> EXERCISE BRIEF
Reproduce exactly the lines of the material beneath, from the line that contains "A model of the" to the line that contains "All structures and", both included, and no other lines.

────────────────────────────────────────

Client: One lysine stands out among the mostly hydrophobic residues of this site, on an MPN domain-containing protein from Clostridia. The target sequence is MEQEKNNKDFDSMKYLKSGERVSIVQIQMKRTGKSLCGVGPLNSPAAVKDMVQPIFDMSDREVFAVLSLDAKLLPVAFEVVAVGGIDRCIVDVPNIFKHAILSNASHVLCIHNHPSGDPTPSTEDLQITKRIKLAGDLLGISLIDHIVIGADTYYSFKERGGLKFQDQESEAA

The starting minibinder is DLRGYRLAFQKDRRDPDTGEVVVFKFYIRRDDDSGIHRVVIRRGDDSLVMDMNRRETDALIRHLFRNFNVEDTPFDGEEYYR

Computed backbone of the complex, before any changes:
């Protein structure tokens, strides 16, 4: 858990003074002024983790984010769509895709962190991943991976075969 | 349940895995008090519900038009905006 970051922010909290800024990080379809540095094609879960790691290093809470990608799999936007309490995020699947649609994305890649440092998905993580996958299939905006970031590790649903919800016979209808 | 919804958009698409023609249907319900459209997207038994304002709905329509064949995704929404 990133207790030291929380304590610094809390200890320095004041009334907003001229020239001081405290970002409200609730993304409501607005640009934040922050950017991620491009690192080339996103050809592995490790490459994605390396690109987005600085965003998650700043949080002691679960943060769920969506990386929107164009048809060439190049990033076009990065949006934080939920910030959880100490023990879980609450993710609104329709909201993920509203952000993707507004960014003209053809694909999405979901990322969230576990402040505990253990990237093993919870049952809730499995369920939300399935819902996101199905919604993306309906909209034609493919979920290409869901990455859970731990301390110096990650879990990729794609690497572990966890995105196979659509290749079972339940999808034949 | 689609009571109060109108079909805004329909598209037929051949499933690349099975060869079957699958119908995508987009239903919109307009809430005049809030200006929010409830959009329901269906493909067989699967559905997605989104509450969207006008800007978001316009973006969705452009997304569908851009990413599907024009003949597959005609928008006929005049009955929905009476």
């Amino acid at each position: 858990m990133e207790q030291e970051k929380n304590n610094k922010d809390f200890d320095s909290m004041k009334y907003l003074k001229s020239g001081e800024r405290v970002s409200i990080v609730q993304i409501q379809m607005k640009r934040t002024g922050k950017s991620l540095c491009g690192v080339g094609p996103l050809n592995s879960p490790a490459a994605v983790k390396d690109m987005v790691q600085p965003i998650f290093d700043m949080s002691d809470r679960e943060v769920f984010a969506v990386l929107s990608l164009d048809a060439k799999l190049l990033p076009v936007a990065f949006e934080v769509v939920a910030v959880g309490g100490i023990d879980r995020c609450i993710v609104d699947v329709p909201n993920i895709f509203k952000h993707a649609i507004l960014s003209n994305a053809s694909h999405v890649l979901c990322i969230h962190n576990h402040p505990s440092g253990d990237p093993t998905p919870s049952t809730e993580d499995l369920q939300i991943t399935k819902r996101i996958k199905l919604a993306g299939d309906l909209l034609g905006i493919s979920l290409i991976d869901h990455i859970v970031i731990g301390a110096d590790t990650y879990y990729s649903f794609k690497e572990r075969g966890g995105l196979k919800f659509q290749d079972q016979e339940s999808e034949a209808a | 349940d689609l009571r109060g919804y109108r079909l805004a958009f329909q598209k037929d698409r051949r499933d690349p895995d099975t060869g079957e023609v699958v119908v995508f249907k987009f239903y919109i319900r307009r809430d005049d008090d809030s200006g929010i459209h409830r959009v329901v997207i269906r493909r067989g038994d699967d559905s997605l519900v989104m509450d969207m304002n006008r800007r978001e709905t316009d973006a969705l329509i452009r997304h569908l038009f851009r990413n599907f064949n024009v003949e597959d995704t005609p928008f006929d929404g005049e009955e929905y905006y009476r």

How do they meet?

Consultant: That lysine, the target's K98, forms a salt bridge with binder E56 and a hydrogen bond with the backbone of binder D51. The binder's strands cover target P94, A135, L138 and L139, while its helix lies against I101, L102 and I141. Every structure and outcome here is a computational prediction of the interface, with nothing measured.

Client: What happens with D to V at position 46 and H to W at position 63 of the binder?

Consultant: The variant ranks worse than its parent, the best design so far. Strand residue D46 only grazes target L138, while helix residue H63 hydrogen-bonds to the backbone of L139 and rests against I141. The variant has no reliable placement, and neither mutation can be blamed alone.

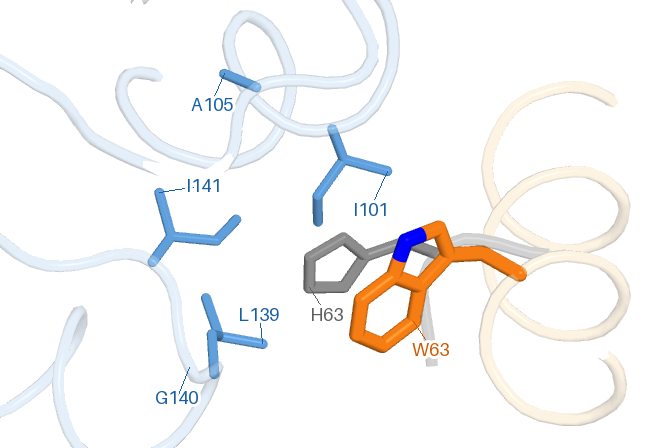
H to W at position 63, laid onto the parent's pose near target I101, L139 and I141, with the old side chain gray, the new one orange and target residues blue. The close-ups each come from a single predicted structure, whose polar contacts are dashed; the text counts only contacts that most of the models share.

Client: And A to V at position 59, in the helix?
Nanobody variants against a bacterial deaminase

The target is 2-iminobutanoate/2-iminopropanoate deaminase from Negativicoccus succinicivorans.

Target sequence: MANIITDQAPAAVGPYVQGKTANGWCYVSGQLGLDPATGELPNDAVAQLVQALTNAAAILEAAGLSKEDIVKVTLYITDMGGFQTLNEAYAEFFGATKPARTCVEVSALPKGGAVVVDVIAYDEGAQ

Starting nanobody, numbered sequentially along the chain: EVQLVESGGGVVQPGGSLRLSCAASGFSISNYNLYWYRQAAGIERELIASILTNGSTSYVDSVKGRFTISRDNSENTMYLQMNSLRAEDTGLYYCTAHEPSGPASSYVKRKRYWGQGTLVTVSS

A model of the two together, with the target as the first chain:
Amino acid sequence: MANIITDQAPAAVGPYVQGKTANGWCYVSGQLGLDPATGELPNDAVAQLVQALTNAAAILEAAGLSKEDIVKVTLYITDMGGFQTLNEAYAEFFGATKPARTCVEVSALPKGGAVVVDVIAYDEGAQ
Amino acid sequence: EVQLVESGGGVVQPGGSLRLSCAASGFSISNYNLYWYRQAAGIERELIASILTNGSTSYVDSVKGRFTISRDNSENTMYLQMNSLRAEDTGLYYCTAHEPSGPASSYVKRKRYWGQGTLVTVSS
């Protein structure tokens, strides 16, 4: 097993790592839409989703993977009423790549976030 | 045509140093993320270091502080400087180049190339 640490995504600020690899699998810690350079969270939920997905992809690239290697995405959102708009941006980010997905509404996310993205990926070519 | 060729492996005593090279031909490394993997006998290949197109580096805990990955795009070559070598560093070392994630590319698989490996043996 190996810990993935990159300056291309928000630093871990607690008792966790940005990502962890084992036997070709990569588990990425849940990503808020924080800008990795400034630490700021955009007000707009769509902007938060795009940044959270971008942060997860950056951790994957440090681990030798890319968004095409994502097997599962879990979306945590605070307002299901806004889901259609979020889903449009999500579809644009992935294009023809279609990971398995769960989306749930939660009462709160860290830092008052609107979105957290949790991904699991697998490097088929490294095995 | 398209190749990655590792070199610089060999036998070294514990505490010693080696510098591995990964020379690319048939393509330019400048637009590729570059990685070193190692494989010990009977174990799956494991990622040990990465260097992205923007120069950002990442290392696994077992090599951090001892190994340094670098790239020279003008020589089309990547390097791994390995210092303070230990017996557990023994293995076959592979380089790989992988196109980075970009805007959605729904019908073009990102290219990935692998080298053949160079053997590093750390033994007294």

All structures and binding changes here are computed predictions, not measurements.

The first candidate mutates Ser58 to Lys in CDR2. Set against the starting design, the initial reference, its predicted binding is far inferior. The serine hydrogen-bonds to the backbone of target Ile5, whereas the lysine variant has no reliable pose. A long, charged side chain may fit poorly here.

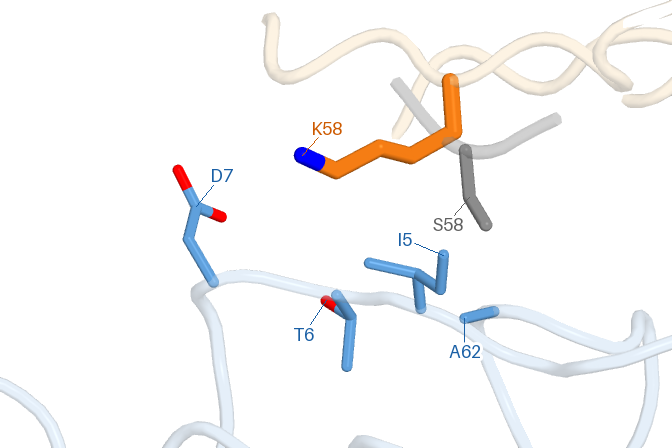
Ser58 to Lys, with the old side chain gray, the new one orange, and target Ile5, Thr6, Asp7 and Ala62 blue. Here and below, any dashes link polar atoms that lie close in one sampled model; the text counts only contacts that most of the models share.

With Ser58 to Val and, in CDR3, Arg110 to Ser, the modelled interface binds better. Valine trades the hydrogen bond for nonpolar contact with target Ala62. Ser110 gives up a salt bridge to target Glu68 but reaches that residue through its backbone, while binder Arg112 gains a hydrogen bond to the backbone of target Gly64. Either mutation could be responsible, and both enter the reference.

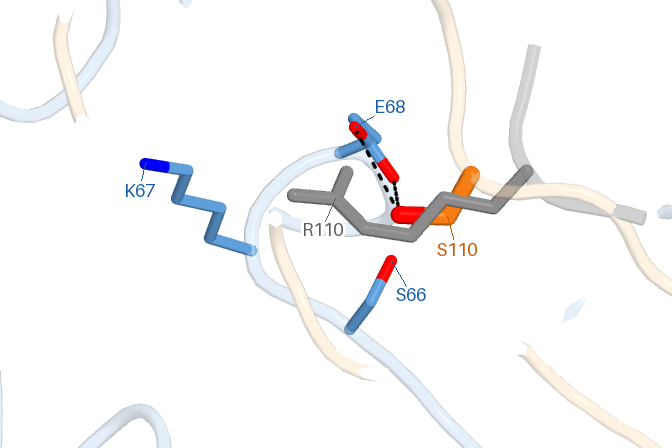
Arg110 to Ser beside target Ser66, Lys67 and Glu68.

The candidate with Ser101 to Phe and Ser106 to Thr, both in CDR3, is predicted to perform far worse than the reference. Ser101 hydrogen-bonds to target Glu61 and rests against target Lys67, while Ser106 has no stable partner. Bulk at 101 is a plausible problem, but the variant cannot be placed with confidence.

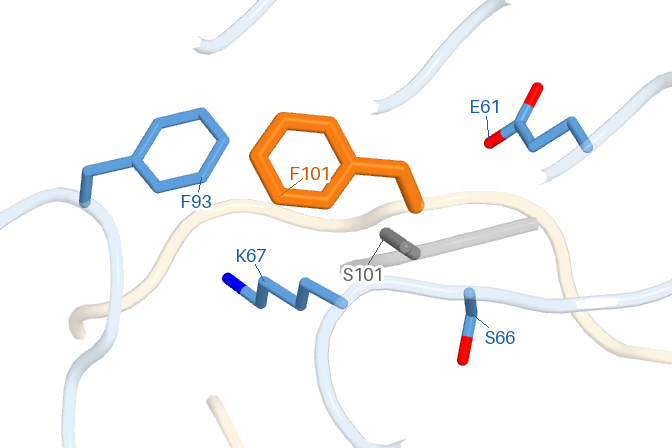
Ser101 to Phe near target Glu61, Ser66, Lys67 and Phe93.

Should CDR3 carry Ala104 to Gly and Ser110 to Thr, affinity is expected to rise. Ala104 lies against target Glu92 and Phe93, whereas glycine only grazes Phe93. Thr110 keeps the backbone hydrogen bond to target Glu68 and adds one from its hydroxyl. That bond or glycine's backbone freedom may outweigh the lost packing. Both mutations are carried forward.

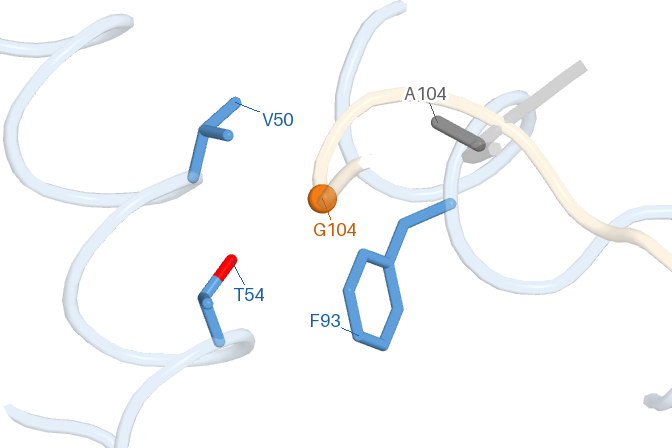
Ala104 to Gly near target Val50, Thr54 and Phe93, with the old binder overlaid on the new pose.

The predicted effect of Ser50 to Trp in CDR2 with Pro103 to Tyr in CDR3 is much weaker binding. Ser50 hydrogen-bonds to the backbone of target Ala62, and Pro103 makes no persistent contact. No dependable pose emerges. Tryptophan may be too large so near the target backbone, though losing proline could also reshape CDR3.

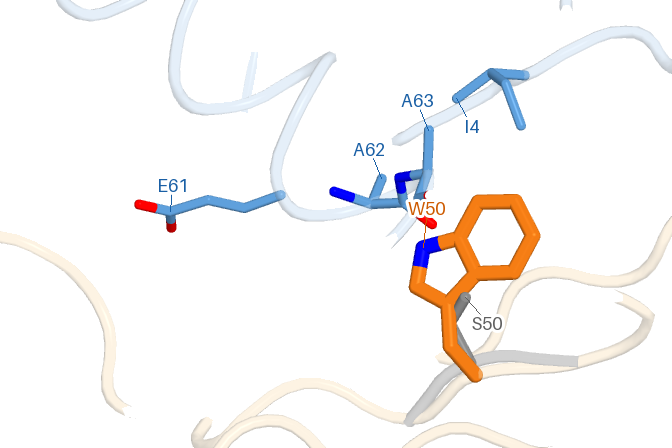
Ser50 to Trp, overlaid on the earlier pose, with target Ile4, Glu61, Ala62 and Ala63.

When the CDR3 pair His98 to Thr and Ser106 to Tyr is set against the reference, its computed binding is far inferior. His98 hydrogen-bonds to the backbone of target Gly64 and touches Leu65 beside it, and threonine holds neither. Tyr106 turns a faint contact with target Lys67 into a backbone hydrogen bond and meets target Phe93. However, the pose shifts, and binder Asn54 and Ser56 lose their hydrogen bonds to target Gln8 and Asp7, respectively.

────────────────────────────────────────

> RESULT
A model of the two together, with the target as the first chain:
Amino acid sequence: MANIITDQAPAAVGPYVQGKTANGWCYVSGQLGLDPATGELPNDAVAQLVQALTNAAAILEAAGLSKEDIVKVTLYITDMGGFQTLNEAYAEFFGATKPARTCVEVSALPKGGAVVVDVIAYDEGAQ
Amino acid sequence: EVQLVESGGGVVQPGGSLRLSCAASGFSISNYNLYWYRQAAGIERELIASILTNGSTSYVDSVKGRFTISRDNSENTMYLQMNSLRAEDTGLYYCTAHEPSGPASSYVKRKRYWGQGTLVTVSS
């Protein structure tokens, strides 16, 4: 097993790592839409989703993977009423790549976030 | 045509140093993320270091502080400087180049190339 640490995504600020690899699998810690350079969270939920997905992809690239290697995405959102708009941006980010997905509404996310993205990926070519 | 060729492996005593090279031909490394993997006998290949197109580096805990990955795009070559070598560093070392994630590319698989490996043996 190996810990993935990159300056291309928000630093871990607690008792966790940005990502962890084992036997070709990569588990990425849940990503808020924080800008990795400034630490700021955009007000707009769509902007938060795009940044959270971008942060997860950056951790994957440090681990030798890319968004095409994502097997599962879990979306945590605070307002299901806004889901259609979020889903449009999500579809644009992935294009023809279609990971398995769960989306749930939660009462709160860290830092008052609107979105957290949790991904699991697998490097088929490294095995 | 398209190749990655590792070199610089060999036998070294514990505490010693080696510098591995990964020379690319048939393509330019400048637009590729570059990685070193190692494989010990009977174990799956494991990622040990990465260097992205923007120069950002990442290392696994077992090599951090001892190994340094670098790239020279003008020589089309990547390097791994390995210092303070230990017996557990023994293995076959592979380089790989992988196109980075970009805007959605729904019908073009990102290219990935692998080298053949160079053997590093750390033994007294």

All structures and binding changes here are computed predictions, not measurements.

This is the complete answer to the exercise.